WHAT THE TASK REQUIRES
Report each line of the entries below that includes "acid".

════

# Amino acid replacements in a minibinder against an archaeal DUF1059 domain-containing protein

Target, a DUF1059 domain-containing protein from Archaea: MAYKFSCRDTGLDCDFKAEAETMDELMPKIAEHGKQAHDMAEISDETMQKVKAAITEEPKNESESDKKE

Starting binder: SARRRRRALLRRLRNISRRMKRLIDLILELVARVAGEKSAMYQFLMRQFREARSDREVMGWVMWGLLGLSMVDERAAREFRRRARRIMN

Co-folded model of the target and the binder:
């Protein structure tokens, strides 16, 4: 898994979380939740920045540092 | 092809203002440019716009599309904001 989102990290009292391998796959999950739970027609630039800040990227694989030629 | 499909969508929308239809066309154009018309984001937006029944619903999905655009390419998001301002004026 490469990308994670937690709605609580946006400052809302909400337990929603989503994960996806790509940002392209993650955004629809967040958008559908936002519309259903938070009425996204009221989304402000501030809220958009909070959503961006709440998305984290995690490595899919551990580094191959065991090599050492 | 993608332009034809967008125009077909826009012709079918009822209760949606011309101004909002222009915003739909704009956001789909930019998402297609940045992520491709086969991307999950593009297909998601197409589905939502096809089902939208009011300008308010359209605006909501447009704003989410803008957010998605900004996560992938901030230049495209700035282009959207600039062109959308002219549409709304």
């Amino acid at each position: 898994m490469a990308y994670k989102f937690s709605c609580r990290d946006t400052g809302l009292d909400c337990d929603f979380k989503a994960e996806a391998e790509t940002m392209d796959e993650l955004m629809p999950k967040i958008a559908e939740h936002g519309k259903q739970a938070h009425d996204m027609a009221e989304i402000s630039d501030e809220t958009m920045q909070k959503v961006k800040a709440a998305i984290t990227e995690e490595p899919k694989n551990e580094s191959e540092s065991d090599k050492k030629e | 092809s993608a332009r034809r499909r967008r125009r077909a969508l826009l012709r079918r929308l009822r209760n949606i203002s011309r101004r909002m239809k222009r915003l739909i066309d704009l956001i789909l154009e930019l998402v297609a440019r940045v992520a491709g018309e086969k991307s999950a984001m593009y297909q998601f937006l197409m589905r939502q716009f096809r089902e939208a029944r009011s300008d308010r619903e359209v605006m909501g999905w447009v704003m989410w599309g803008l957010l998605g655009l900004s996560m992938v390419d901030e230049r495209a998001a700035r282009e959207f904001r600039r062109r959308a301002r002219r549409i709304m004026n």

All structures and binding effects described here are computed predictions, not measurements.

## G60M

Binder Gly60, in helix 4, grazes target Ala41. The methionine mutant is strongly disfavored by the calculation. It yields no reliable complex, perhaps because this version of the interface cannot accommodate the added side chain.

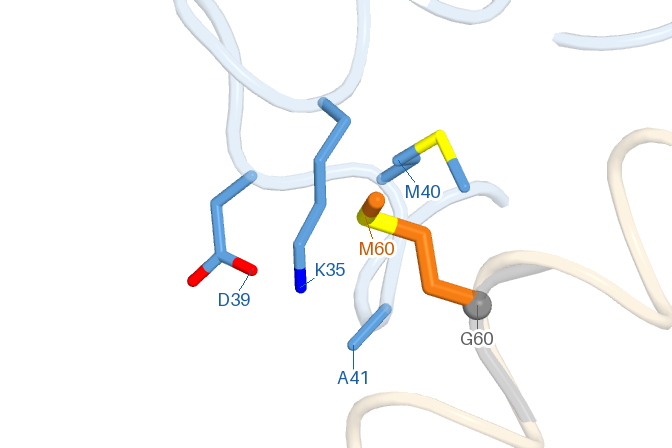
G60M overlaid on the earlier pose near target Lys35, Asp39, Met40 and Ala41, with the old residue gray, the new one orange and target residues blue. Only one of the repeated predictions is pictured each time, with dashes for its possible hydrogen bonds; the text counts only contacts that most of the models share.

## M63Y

════

RESULT
# Amino acid replacements in a minibinder against an archaeal DUF1059 domain-containing protein
């Amino acid at each position: 898994m490469a990308y994670k989102f937690s709605c609580r990290d946006t400052g809302l009292d909400c337990d929603f979380k989503a994960e996806a391998e790509t940002m392209d796959e993650l955004m629809p999950k967040i958008a559908e939740h936002g519309k259903q739970a938070h009425d996204m027609a009221e989304i402000s630039d501030e809220t958009m920045q909070k959503v961006k800040a709440a998305i984290t990227e995690e490595p899919k694989n551990e580094s191959e540092s065991d090599k050492k030629e | 092809s993608a332009r034809r499909r967008r125009r077909a969508l826009l012709r079918r929308l009822r209760n949606i203002s011309r101004r909002m239809k222009r915003l739909i066309d704009l956001i789909l154009e930019l998402v297609a440019r940045v992520a491709g018309e086969k991307s999950a984001m593009y297909q998601f937006l197409m589905r939502q716009f096809r089902e939208a029944r009011s300008d308010r619903e359209v605006m909501g999905w447009v704003m989410w599309g803008l957010l998605g655009l900004s996560m992938v390419d901030e230049r495209a998001a700035r282009e959207f904001r600039r062109r959308a301002r002219r549409i709304m004026n």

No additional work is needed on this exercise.